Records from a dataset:
-=-=-

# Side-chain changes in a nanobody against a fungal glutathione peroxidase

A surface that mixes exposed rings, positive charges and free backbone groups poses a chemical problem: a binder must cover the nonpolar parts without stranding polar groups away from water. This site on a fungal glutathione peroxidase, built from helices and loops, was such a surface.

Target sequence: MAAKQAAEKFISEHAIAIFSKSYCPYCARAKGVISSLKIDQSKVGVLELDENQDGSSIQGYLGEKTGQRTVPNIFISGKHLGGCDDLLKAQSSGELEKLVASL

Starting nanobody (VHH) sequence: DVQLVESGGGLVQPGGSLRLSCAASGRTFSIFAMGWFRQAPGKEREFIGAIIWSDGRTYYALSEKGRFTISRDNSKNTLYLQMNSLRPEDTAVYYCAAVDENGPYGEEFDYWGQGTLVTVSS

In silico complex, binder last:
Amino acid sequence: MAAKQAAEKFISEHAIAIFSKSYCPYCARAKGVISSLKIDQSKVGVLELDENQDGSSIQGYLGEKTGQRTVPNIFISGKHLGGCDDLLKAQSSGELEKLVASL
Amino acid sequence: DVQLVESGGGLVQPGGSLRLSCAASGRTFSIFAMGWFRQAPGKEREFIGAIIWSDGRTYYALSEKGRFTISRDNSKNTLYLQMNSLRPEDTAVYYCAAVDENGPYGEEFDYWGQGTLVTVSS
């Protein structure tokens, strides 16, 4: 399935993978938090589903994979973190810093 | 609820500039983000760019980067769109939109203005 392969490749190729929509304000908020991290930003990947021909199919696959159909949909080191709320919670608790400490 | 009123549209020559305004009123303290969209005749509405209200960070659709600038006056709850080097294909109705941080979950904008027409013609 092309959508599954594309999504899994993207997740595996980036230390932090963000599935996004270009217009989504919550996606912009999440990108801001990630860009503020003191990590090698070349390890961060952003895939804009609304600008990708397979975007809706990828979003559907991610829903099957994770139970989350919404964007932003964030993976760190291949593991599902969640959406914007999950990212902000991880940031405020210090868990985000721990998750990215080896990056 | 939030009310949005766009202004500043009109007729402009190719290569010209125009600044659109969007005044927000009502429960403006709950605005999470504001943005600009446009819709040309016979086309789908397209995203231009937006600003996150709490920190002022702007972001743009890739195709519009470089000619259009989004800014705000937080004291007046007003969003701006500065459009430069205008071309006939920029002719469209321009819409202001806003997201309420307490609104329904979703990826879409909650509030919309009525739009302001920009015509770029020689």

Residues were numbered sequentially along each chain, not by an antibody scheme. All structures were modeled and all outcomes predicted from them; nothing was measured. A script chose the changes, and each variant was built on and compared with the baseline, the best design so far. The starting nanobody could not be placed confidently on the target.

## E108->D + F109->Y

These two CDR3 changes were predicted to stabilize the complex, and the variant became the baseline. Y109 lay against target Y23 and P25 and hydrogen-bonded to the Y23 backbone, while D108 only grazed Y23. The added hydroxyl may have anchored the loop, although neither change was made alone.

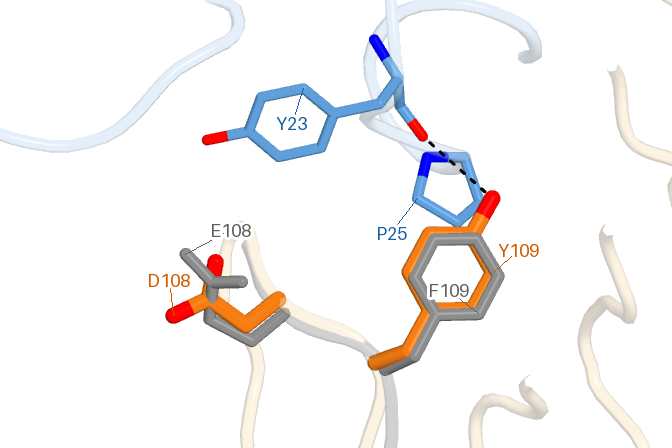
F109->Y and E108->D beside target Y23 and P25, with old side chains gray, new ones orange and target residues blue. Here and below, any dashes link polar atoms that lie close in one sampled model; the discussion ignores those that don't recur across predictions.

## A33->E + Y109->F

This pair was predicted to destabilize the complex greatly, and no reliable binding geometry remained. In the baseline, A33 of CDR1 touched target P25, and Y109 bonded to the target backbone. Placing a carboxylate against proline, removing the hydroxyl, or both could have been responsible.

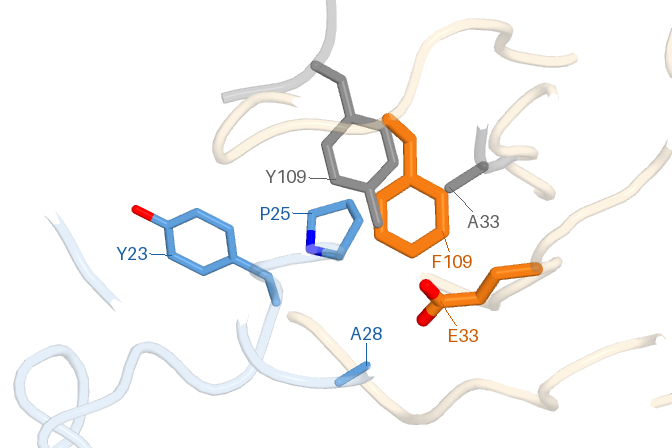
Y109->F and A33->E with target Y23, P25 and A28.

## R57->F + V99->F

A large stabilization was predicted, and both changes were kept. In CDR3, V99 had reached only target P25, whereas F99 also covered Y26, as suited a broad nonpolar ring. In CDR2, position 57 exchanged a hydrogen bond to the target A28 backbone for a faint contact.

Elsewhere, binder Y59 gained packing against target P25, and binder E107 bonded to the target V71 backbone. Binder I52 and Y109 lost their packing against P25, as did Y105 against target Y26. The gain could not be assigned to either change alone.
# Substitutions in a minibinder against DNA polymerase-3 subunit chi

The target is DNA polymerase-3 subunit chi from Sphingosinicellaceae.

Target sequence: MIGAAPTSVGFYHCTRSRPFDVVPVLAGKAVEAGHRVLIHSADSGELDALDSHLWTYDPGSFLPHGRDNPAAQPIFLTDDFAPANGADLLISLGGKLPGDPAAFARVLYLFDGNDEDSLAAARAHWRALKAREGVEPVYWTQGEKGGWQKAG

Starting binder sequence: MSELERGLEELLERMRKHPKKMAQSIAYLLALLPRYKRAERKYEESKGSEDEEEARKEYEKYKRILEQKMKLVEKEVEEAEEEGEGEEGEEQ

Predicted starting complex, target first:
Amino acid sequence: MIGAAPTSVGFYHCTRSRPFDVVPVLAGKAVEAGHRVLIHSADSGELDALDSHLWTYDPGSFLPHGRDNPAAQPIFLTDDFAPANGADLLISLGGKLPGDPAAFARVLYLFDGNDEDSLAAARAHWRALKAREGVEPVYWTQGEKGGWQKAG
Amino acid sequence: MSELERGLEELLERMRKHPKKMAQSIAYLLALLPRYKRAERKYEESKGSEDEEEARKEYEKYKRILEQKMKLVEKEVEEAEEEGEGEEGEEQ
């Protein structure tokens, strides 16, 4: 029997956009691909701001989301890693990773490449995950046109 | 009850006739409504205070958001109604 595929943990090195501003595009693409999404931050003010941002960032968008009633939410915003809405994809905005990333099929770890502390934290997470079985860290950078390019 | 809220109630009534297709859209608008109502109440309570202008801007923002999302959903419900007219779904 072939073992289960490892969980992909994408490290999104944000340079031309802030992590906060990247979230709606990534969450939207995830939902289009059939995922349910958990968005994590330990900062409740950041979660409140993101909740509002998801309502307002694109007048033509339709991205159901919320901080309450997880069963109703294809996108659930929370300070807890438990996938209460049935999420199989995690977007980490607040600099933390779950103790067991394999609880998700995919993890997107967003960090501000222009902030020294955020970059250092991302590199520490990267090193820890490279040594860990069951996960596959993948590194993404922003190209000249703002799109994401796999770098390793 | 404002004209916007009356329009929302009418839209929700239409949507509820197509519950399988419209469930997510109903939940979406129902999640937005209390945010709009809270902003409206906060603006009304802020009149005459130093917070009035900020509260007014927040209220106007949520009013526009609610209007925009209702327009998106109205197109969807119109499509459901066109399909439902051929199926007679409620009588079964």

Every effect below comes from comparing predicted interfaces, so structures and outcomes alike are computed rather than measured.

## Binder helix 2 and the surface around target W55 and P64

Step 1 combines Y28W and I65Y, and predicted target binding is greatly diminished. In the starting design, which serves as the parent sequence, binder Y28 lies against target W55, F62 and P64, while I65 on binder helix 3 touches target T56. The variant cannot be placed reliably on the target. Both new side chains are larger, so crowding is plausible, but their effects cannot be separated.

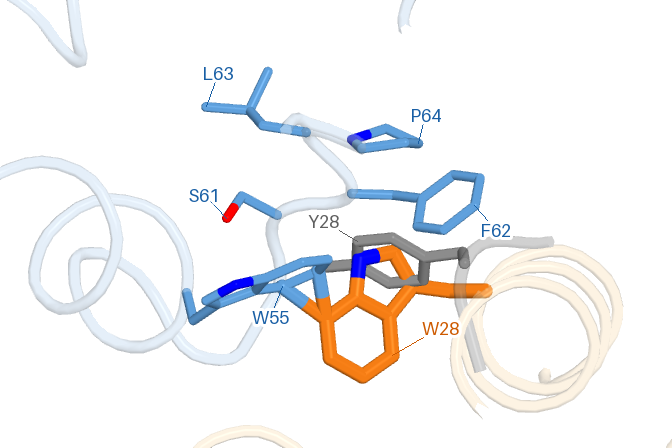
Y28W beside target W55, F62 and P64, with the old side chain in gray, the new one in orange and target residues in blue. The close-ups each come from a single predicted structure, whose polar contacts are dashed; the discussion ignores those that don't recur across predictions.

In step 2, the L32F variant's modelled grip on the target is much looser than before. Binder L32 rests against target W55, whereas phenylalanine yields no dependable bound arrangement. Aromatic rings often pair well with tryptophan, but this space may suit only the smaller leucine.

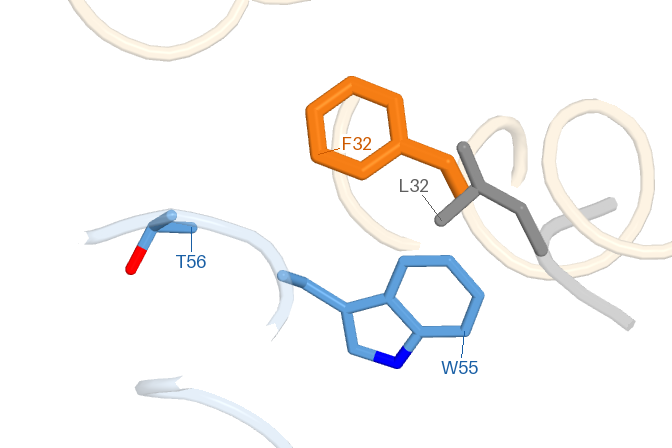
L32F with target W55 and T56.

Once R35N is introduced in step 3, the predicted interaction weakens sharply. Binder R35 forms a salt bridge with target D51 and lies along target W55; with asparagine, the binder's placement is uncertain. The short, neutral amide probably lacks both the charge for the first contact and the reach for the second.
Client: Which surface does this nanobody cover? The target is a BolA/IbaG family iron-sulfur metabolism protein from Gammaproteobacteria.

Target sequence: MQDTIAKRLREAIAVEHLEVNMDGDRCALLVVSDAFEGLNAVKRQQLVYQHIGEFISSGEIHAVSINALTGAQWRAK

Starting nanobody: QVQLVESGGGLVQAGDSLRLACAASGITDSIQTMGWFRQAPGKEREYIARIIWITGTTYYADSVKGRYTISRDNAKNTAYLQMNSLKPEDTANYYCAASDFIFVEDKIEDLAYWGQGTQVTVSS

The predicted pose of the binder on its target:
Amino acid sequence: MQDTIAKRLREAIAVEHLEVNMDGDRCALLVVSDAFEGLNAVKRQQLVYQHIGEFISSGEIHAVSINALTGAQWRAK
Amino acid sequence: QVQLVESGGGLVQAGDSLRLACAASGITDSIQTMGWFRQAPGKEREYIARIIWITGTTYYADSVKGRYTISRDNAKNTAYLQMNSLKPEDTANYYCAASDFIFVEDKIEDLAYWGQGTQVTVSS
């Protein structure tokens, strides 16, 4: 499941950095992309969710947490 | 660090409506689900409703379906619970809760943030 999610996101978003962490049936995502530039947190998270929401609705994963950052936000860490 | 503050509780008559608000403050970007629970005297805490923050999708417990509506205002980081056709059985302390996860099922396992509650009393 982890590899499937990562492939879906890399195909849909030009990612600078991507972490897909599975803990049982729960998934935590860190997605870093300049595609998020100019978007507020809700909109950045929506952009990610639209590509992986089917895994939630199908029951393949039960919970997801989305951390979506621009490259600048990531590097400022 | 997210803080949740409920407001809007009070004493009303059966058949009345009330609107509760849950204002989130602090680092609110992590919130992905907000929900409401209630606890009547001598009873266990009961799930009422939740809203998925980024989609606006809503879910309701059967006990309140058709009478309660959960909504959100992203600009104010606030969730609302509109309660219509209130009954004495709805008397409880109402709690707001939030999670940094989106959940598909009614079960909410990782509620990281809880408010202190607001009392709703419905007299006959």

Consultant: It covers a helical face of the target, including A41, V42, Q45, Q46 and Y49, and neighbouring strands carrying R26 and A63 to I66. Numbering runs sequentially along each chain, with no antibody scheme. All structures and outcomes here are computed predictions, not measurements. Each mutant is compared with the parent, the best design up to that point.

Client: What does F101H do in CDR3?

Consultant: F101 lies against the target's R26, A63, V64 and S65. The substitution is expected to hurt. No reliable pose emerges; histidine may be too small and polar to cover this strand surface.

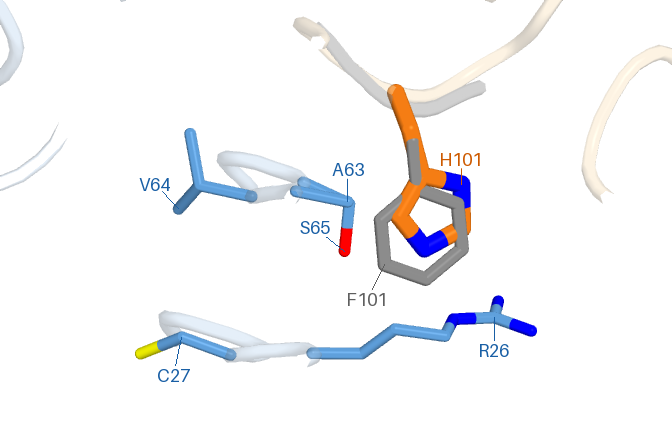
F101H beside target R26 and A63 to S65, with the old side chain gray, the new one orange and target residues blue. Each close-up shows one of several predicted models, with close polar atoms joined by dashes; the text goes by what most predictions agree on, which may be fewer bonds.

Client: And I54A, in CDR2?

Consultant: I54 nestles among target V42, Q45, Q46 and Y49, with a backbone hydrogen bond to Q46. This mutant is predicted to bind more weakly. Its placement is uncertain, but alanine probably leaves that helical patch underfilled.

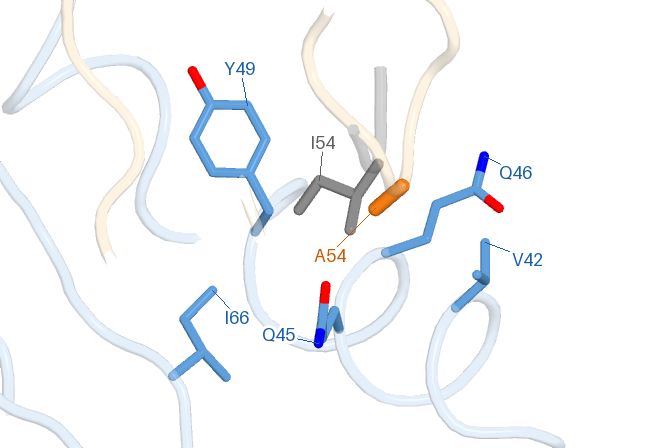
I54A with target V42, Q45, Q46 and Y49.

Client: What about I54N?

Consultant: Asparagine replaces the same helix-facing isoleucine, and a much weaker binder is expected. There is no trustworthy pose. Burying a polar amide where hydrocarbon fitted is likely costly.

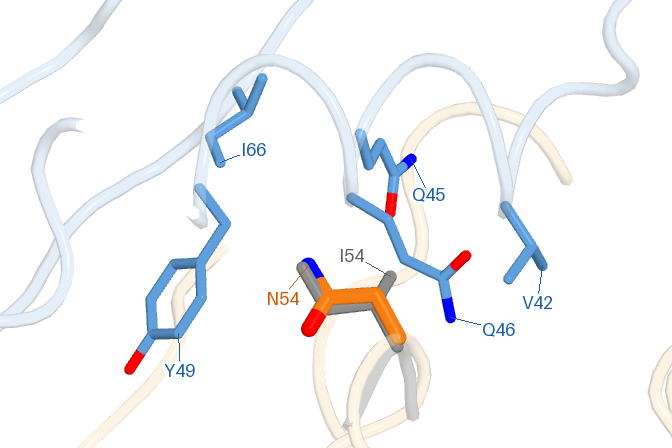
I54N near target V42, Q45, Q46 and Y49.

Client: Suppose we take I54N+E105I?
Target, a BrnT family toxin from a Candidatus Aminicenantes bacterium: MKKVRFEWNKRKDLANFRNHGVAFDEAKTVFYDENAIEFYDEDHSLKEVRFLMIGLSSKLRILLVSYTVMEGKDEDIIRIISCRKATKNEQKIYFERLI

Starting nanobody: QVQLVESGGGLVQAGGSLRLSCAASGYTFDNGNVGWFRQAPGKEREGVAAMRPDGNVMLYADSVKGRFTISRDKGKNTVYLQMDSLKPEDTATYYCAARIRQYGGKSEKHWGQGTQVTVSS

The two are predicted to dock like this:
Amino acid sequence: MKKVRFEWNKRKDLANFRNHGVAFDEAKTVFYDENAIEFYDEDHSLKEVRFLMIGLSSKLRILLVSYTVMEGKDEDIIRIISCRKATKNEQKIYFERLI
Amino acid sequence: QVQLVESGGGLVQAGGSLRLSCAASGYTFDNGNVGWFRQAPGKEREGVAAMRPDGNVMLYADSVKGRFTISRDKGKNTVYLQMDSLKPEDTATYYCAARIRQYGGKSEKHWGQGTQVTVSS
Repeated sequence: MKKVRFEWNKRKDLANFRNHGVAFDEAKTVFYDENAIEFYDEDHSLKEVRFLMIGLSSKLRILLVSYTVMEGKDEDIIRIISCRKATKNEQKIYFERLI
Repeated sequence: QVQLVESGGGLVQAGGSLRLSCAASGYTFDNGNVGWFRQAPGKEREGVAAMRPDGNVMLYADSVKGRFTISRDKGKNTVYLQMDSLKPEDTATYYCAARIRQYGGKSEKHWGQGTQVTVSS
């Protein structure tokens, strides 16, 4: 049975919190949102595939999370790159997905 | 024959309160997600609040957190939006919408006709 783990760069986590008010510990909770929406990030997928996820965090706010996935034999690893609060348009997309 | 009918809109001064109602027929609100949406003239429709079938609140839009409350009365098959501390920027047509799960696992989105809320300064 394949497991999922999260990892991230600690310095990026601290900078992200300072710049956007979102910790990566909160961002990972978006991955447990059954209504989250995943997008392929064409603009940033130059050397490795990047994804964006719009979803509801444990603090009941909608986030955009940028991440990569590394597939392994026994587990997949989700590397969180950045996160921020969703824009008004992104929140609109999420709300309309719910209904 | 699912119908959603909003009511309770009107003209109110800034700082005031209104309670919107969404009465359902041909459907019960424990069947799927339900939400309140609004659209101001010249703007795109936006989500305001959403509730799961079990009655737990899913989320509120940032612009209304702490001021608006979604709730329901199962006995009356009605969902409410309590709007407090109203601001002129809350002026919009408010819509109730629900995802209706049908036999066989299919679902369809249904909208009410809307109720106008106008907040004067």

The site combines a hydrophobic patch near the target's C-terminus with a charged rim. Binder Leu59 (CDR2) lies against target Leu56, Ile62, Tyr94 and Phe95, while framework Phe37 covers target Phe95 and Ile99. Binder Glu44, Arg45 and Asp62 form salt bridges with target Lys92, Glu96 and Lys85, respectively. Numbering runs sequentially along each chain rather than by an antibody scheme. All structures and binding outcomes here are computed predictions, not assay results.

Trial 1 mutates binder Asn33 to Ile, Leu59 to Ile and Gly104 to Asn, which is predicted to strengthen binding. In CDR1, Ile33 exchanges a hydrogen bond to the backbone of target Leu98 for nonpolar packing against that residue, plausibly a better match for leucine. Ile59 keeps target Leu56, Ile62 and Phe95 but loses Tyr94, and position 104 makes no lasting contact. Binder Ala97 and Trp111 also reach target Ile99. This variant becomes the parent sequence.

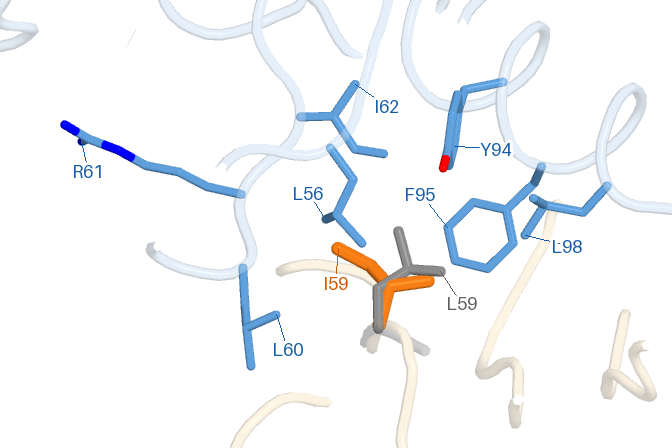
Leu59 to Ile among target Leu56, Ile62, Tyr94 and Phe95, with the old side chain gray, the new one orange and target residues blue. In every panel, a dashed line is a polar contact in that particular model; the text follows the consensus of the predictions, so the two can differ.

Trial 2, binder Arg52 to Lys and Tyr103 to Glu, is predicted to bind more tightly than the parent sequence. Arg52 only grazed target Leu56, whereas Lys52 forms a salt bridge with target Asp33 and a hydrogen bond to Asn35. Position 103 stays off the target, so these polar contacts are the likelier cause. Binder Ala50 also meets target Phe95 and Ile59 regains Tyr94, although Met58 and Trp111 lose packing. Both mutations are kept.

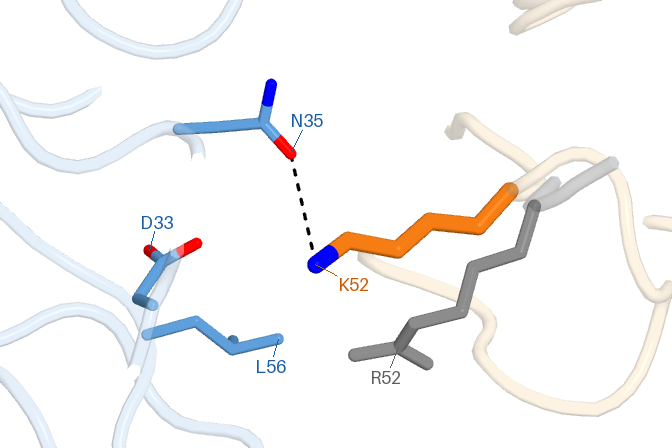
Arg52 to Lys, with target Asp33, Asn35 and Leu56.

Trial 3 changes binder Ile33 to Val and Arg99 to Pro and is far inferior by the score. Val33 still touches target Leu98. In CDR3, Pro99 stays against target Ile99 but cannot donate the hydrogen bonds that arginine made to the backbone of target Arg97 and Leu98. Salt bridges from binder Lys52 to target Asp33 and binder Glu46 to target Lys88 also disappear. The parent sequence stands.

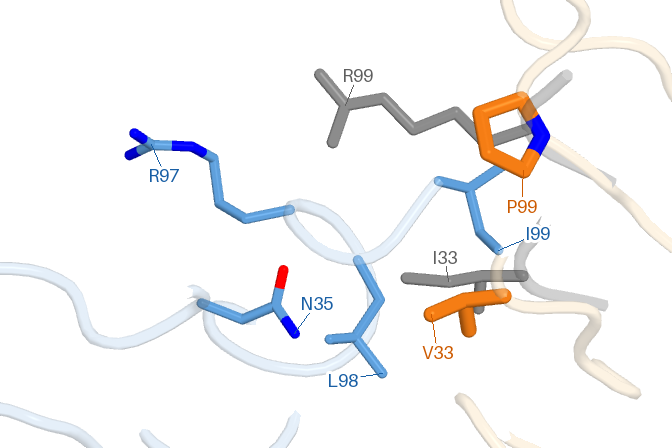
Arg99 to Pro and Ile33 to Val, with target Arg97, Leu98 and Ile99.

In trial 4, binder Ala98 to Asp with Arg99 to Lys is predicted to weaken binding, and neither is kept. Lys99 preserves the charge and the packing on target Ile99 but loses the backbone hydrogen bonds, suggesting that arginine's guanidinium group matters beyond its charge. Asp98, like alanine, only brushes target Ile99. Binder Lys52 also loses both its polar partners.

-=-=-

## Required action
With the line holding "Residues were numbered" as the first and the line holding "These two CDR3" as the last, set down that range of the entries above exactly, and nothing else.

## Solution to this exercise
Residues were numbered sequentially along each chain, not by an antibody scheme. All structures were modeled and all outcomes predicted from them; nothing was measured. A script chose the changes, and each variant was built on and compared with the baseline, the best design so far. The starting nanobody could not be placed confidently on the target.

## E108->D + F109->Y

These two CDR3 changes were predicted to stabilize the complex, and the variant became the baseline. Y109 lay against target Y23 and P25 and hydrogen-bonded to the Y23 backbone, while D108 only grazed Y23. The added hydroxyl may have anchored the loop, although neither change was made alone.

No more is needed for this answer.